What you are asked to do>
Print the data below exactly as it appears.

Extracted records:
━━━━━━
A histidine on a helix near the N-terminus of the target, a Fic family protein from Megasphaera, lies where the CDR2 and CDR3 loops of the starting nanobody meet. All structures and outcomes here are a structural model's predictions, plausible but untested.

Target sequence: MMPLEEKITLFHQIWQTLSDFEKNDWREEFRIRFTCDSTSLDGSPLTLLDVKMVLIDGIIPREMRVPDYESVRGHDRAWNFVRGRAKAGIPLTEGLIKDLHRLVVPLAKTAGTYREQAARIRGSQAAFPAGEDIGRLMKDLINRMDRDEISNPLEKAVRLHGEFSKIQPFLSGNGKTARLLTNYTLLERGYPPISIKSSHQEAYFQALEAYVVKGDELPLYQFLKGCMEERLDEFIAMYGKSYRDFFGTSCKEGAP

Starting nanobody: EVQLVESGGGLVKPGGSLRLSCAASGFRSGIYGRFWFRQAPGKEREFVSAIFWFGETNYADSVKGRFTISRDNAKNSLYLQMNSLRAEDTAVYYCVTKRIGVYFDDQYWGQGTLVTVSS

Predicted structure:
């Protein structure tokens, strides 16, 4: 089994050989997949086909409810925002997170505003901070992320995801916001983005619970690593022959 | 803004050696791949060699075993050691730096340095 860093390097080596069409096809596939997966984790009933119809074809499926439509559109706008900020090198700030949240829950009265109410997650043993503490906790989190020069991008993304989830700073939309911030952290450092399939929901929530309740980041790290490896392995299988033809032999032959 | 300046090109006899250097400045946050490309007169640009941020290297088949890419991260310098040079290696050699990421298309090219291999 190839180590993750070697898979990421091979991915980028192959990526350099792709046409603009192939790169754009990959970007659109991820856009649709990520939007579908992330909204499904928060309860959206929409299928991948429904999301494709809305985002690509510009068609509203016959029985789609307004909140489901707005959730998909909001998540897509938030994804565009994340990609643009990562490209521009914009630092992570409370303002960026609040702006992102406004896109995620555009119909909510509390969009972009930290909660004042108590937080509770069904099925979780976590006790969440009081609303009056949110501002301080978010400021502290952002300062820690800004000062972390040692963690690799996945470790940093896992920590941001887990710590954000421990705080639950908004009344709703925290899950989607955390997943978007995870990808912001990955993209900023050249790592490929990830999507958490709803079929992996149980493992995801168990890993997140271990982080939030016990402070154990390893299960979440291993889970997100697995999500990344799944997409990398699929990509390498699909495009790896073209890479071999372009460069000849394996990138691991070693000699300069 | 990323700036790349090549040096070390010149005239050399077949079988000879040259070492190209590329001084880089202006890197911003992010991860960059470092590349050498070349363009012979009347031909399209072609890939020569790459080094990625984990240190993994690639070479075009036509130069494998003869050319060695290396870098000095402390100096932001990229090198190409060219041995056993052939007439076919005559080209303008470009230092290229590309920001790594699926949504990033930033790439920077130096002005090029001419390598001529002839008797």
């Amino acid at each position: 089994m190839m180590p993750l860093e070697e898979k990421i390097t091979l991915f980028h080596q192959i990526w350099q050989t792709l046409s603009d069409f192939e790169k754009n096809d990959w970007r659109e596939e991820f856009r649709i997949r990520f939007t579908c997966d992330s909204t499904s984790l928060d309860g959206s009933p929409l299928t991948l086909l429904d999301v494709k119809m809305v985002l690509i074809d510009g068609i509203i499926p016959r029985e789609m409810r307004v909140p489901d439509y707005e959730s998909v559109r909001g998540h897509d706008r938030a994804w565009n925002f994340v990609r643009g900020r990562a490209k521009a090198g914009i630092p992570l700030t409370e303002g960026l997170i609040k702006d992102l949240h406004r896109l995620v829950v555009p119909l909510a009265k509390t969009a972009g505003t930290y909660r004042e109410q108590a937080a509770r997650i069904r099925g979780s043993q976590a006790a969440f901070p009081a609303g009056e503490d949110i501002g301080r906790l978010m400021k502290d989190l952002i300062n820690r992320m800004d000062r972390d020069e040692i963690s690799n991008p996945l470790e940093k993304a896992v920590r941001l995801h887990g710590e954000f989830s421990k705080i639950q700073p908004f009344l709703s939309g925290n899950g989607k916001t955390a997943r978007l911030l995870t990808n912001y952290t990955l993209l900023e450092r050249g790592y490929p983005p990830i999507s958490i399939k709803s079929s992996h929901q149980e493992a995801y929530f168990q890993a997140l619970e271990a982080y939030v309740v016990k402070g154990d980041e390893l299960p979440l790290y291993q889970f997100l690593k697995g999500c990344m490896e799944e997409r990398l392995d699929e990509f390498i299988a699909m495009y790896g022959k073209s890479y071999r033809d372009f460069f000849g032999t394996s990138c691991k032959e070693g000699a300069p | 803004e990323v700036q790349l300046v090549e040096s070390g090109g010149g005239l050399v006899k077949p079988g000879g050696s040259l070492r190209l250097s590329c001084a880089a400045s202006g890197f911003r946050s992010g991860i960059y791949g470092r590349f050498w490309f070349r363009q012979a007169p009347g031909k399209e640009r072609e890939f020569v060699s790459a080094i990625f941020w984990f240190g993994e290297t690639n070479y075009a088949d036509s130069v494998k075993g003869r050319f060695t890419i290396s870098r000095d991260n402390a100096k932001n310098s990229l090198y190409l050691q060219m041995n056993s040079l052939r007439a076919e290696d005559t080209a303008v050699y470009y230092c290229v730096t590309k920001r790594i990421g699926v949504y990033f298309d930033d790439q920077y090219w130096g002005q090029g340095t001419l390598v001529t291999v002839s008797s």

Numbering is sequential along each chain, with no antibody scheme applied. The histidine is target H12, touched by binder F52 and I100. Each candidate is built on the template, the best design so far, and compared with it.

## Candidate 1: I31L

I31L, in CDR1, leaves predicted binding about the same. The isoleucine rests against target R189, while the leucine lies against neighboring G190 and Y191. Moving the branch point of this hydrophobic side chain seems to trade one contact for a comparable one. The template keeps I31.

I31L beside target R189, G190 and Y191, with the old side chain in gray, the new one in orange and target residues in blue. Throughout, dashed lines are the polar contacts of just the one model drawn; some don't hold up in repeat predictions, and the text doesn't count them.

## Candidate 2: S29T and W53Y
━━━━━━
Solution for this exercise>
A histidine on a helix near the N-terminus of the target, a Fic family protein from Megasphaera, lies where the CDR2 and CDR3 loops of the starting nanobody meet. All structures and outcomes here are a structural model's predictions, plausible but untested.

Target sequence: MMPLEEKITLFHQIWQTLSDFEKNDWREEFRIRFTCDSTSLDGSPLTLLDVKMVLIDGIIPREMRVPDYESVRGHDRAWNFVRGRAKAGIPLTEGLIKDLHRLVVPLAKTAGTYREQAARIRGSQAAFPAGEDIGRLMKDLINRMDRDEISNPLEKAVRLHGEFSKIQPFLSGNGKTARLLTNYTLLERGYPPISIKSSHQEAYFQALEAYVVKGDELPLYQFLKGCMEERLDEFIAMYGKSYRDFFGTSCKEGAP

Starting nanobody: EVQLVESGGGLVKPGGSLRLSCAASGFRSGIYGRFWFRQAPGKEREFVSAIFWFGETNYADSVKGRFTISRDNAKNSLYLQMNSLRAEDTAVYYCVTKRIGVYFDDQYWGQGTLVTVSS

Predicted structure:
């Protein structure tokens, strides 16, 4: 089994050989997949086909409810925002997170505003901070992320995801916001983005619970690593022959 | 803004050696791949060699075993050691730096340095 860093390097080596069409096809596939997966984790009933119809074809499926439509559109706008900020090198700030949240829950009265109410997650043993503490906790989190020069991008993304989830700073939309911030952290450092399939929901929530309740980041790290490896392995299988033809032999032959 | 300046090109006899250097400045946050490309007169640009941020290297088949890419991260310098040079290696050699990421298309090219291999 190839180590993750070697898979990421091979991915980028192959990526350099792709046409603009192939790169754009990959970007659109991820856009649709990520939007579908992330909204499904928060309860959206929409299928991948429904999301494709809305985002690509510009068609509203016959029985789609307004909140489901707005959730998909909001998540897509938030994804565009994340990609643009990562490209521009914009630092992570409370303002960026609040702006992102406004896109995620555009119909909510509390969009972009930290909660004042108590937080509770069904099925979780976590006790969440009081609303009056949110501002301080978010400021502290952002300062820690800004000062972390040692963690690799996945470790940093896992920590941001887990710590954000421990705080639950908004009344709703925290899950989607955390997943978007995870990808912001990955993209900023050249790592490929990830999507958490709803079929992996149980493992995801168990890993997140271990982080939030016990402070154990390893299960979440291993889970997100697995999500990344799944997409990398699929990509390498699909495009790896073209890479071999372009460069000849394996990138691991070693000699300069 | 990323700036790349090549040096070390010149005239050399077949079988000879040259070492190209590329001084880089202006890197911003992010991860960059470092590349050498070349363009012979009347031909399209072609890939020569790459080094990625984990240190993994690639070479075009036509130069494998003869050319060695290396870098000095402390100096932001990229090198190409060219041995056993052939007439076919005559080209303008470009230092290229590309920001790594699926949504990033930033790439920077130096002005090029001419390598001529002839008797």
């Amino acid at each position: 089994m190839m180590p993750l860093e070697e898979k990421i390097t091979l991915f980028h080596q192959i990526w350099q050989t792709l046409s603009d069409f192939e790169k754009n096809d990959w970007r659109e596939e991820f856009r649709i997949r990520f939007t579908c997966d992330s909204t499904s984790l928060d309860g959206s009933p929409l299928t991948l086909l429904d999301v494709k119809m809305v985002l690509i074809d510009g068609i509203i499926p016959r029985e789609m409810r307004v909140p489901d439509y707005e959730s998909v559109r909001g998540h897509d706008r938030a994804w565009n925002f994340v990609r643009g900020r990562a490209k521009a090198g914009i630092p992570l700030t409370e303002g960026l997170i609040k702006d992102l949240h406004r896109l995620v829950v555009p119909l909510a009265k509390t969009a972009g505003t930290y909660r004042e109410q108590a937080a509770r997650i069904r099925g979780s043993q976590a006790a969440f901070p009081a609303g009056e503490d949110i501002g301080r906790l978010m400021k502290d989190l952002i300062n820690r992320m800004d000062r972390d020069e040692i963690s690799n991008p996945l470790e940093k993304a896992v920590r941001l995801h887990g710590e954000f989830s421990k705080i639950q700073p908004f009344l709703s939309g925290n899950g989607k916001t955390a997943r978007l911030l995870t990808n912001y952290t990955l993209l900023e450092r050249g790592y490929p983005p990830i999507s958490i399939k709803s079929s992996h929901q149980e493992a995801y929530f168990q890993a997140l619970e271990a982080y939030v309740v016990k402070g154990d980041e390893l299960p979440l790290y291993q889970f997100l690593k697995g999500c990344m490896e799944e997409r990398l392995d699929e990509f390498i299988a699909m495009y790896g022959k073209s890479y071999r033809d372009f460069f000849g032999t394996s990138c691991k032959e070693g000699a300069p | 803004e990323v700036q790349l300046v090549e040096s070390g090109g010149g005239l050399v006899k077949p079988g000879g050696s040259l070492r190209l250097s590329c001084a880089a400045s202006g890197f911003r946050s992010g991860i960059y791949g470092r590349f050498w490309f070349r363009q012979a007169p009347g031909k399209e640009r072609e890939f020569v060699s790459a080094i990625f941020w984990f240190g993994e290297t690639n070479y075009a088949d036509s130069v494998k075993g003869r050319f060695t890419i290396s870098r000095d991260n402390a100096k932001n310098s990229l090198y190409l050691q060219m041995n056993s040079l052939r007439a076919e290696d005559t080209a303008v050699y470009y230092c290229v730096t590309k920001r790594i990421g699926v949504y990033f298309d930033d790439q920077y090219w130096g002005q090029g340095t001419l390598v001529t291999v002839s008797s």

Numbering is sequential along each chain, with no antibody scheme applied. The histidine is target H12, touched by binder F52 and I100. Each candidate is built on the template, the best design so far, and compared with it.

## Candidate 1: I31L

I31L, in CDR1, leaves predicted binding about the same. The isoleucine rests against target R189, while the leucine lies against neighboring G190 and Y191. Moving the branch point of this hydrophobic side chain seems to trade one contact for a comparable one. The template keeps I31.

I31L beside target R189, G190 and Y191, with the old side chain in gray, the new one in orange and target residues in blue. Throughout, dashed lines are the polar contacts of just the one model drawn; some don't hold up in repeat predictions, and the text doesn't count them.

## Candidate 2: S29T and W53Y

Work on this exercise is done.